Using a synthetic and artificial peptide based on the well-characterised CEP-1 epitope from citrullinated α-enolase [27, 28, 32] but with homocitrulline in place of citrulline (amino acids 9 and 15), we showed that approximately 20 % of patients with RA in the EIRA cohort had antibodies to carb-CEP-1. While the carb-CEP-1 peptide most likely does not represent an in vivo antigenic target (amino acid 9 and 15 of unmodified α-enolase are arginines, not lysines), and any biological and mechanistic implications based on the peptide data therefore are limited, the observed cross-reactivity between anti-CEP-1 IgG and carb-CEP-1 suggests that antibodies to citrullinated α-enolase can also bind to homocitrulline-containing epitopes.
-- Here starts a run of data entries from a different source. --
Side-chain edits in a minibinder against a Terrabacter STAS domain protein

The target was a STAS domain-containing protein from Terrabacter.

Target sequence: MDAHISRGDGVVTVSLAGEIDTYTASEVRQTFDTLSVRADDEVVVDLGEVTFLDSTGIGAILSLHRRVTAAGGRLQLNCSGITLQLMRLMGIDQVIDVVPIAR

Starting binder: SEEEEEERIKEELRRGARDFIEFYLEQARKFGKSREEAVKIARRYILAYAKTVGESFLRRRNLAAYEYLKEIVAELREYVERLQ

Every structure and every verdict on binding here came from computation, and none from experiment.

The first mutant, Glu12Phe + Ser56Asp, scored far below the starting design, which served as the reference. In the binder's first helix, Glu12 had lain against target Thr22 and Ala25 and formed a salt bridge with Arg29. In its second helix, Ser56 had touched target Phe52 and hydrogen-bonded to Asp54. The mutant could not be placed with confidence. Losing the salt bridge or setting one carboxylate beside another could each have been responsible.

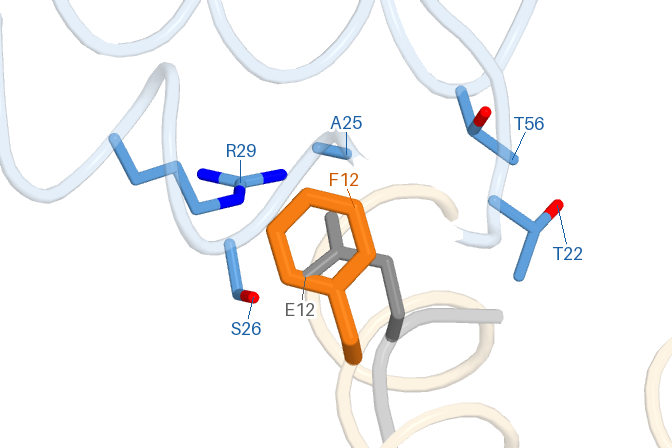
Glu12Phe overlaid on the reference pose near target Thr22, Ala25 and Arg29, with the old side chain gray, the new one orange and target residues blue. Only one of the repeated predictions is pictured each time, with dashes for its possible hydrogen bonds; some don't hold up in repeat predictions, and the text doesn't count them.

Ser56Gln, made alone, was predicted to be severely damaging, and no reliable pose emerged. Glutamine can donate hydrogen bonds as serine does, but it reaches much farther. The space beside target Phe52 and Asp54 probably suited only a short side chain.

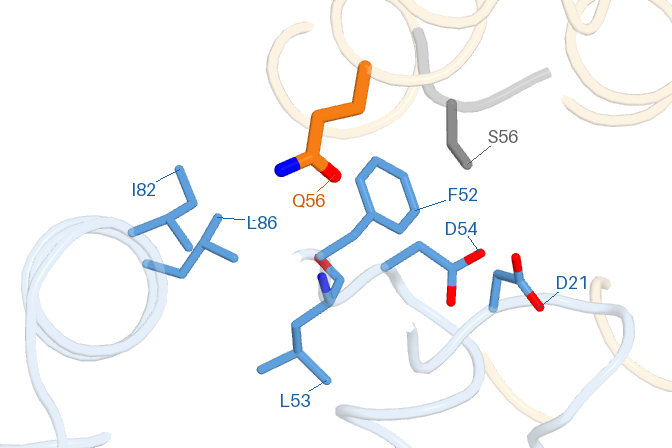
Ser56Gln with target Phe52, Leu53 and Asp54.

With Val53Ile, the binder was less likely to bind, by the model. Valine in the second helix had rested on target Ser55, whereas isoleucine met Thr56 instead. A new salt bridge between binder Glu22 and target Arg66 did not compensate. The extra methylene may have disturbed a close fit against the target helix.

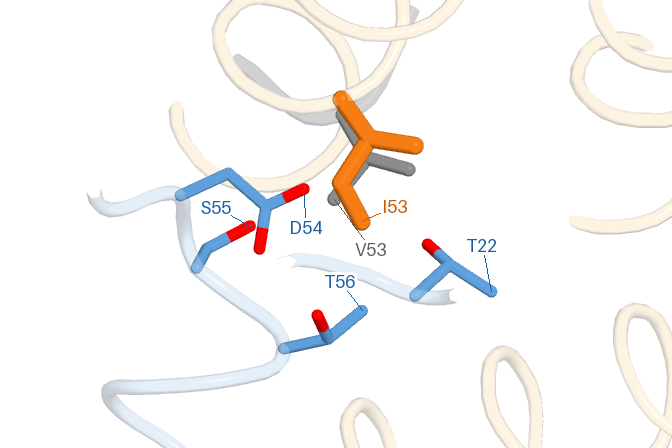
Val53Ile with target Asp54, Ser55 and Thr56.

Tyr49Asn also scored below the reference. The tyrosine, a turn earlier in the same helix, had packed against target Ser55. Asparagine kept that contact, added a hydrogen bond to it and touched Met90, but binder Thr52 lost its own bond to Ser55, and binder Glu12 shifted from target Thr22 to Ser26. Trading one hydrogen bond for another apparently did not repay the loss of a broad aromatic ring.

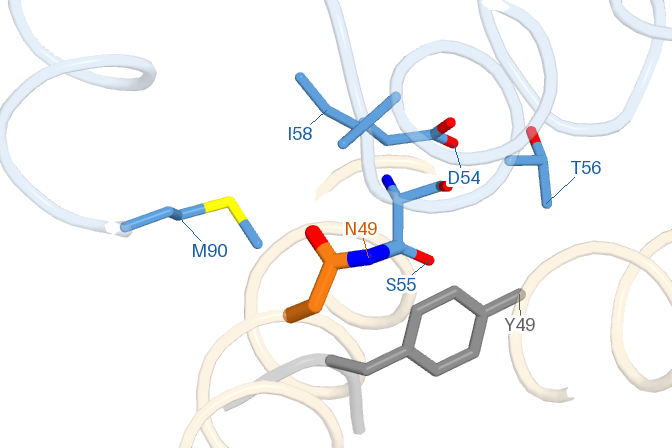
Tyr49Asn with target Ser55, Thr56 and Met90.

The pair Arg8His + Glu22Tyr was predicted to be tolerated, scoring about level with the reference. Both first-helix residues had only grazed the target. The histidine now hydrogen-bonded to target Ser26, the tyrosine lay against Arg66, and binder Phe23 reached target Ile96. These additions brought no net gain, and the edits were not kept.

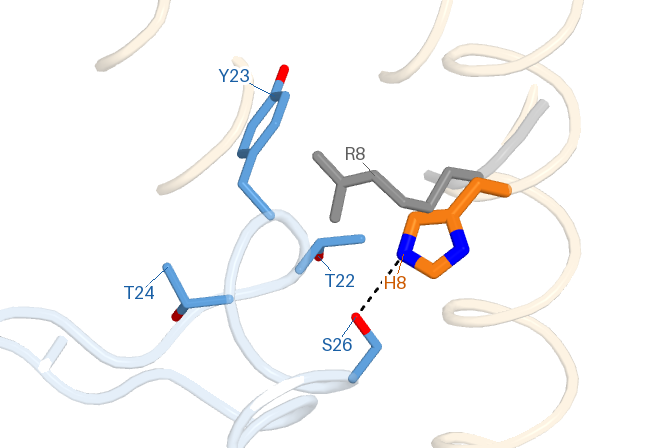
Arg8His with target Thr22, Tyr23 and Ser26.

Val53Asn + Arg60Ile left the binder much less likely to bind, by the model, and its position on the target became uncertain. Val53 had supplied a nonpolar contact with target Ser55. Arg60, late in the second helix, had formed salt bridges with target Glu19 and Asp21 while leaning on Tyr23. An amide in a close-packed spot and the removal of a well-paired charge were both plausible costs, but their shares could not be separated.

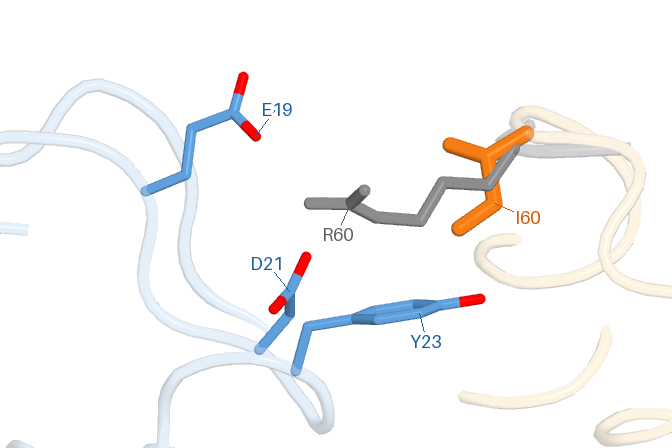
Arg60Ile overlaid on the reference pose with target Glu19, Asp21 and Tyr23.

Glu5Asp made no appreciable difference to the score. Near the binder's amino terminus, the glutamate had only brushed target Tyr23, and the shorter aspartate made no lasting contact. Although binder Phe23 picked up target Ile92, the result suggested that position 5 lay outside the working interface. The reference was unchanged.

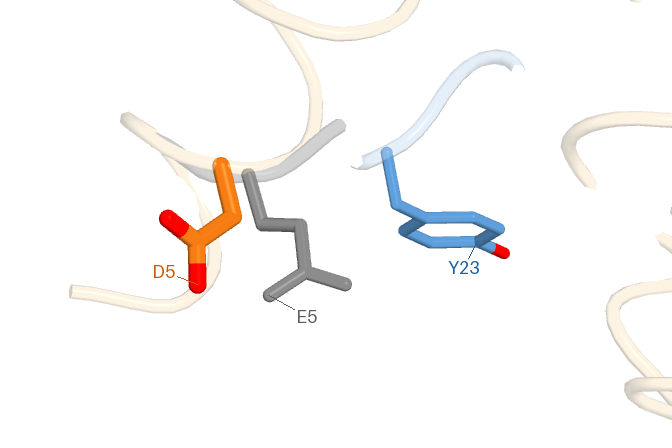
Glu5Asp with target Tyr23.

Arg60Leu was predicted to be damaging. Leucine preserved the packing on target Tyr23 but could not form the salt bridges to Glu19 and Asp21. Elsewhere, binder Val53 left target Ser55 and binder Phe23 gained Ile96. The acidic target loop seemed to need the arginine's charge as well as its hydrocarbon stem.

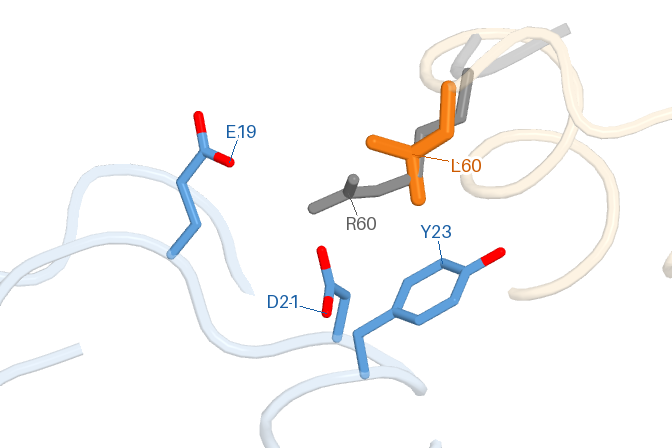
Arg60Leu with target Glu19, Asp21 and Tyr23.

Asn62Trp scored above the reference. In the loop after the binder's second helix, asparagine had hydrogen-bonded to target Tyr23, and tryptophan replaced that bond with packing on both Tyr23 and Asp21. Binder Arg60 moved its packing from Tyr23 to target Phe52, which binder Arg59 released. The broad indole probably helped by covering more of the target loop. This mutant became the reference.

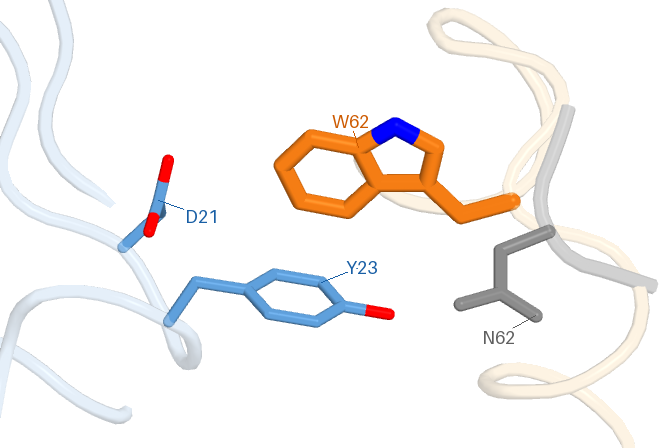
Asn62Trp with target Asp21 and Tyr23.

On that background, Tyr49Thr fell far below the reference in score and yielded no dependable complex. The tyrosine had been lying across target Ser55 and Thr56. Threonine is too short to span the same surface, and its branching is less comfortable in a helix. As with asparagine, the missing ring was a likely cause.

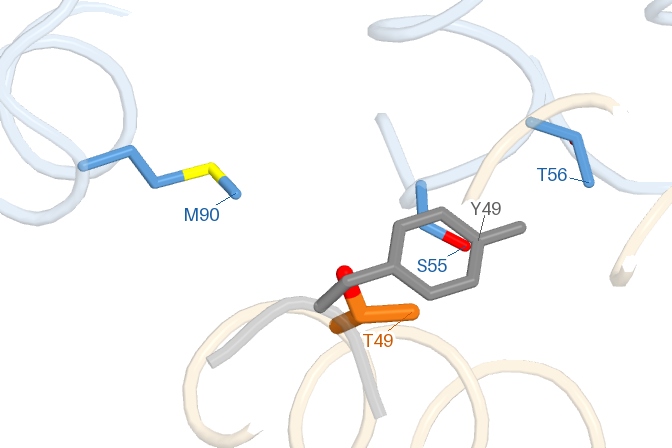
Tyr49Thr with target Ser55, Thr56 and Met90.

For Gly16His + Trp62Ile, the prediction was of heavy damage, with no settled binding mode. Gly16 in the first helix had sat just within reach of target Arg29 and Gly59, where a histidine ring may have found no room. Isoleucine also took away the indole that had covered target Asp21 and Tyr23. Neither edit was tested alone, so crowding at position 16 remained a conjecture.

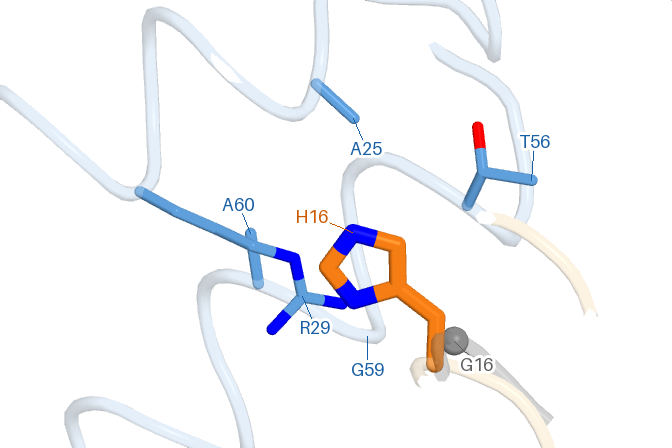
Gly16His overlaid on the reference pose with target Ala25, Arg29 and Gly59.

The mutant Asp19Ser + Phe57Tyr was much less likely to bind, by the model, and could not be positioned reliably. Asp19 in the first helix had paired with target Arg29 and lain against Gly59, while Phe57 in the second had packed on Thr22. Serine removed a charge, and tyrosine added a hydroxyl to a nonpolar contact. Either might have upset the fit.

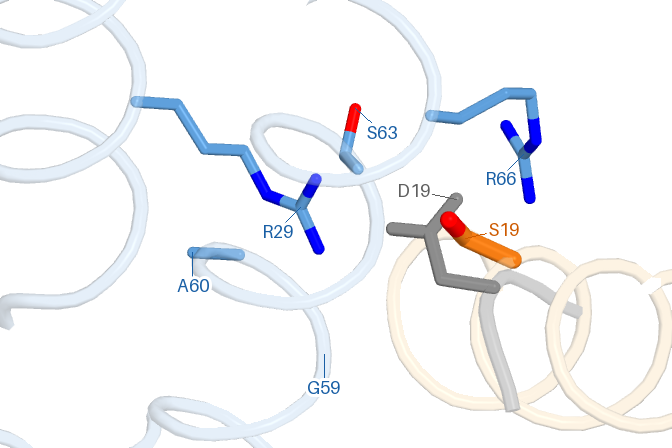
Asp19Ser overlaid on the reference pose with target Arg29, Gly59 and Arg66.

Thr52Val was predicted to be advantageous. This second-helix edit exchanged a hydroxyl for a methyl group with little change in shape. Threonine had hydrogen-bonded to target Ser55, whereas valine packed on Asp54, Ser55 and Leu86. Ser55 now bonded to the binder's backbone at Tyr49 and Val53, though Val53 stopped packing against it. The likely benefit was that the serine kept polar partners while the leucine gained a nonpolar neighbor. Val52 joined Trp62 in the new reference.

The fact that the anti-carb-CEP-1 antibody-positive subset of patients was almost exclusively confined to the CEP-1-positive population, together with the observation that CEP-1 could block carb-CEP-1 reactivity much more efficiently than carb-CEP-1 could block CEP-1 reactivity, clearly supports our interpretation; that is, that the reactivity measured as anti-CarP-antibodies are for the most part represented by cross-reactive ACPA.

The group of patients with anti-carb-CEP-1 antibodies had higher anti-CEP-1 antibody levels, but also higher anti-CCP2 antibody levels, and a broader ACPA repertoire (than anti-CEP-1 antibody-positive patients without anti-carb-CEP-1 antibodies), suggesting a stronger ACPA response in general in this group of patients, with epitope spreading and more promiscuous antigen-recognition, i.e., also including epitopes containing homocitrulline, which is structurally very similar to citrulline. Our gene-environment association data suggest that this extended antibody reactivity is influenced by HLA-DRB1 SE alleles, but not by PTPN22 or smoking.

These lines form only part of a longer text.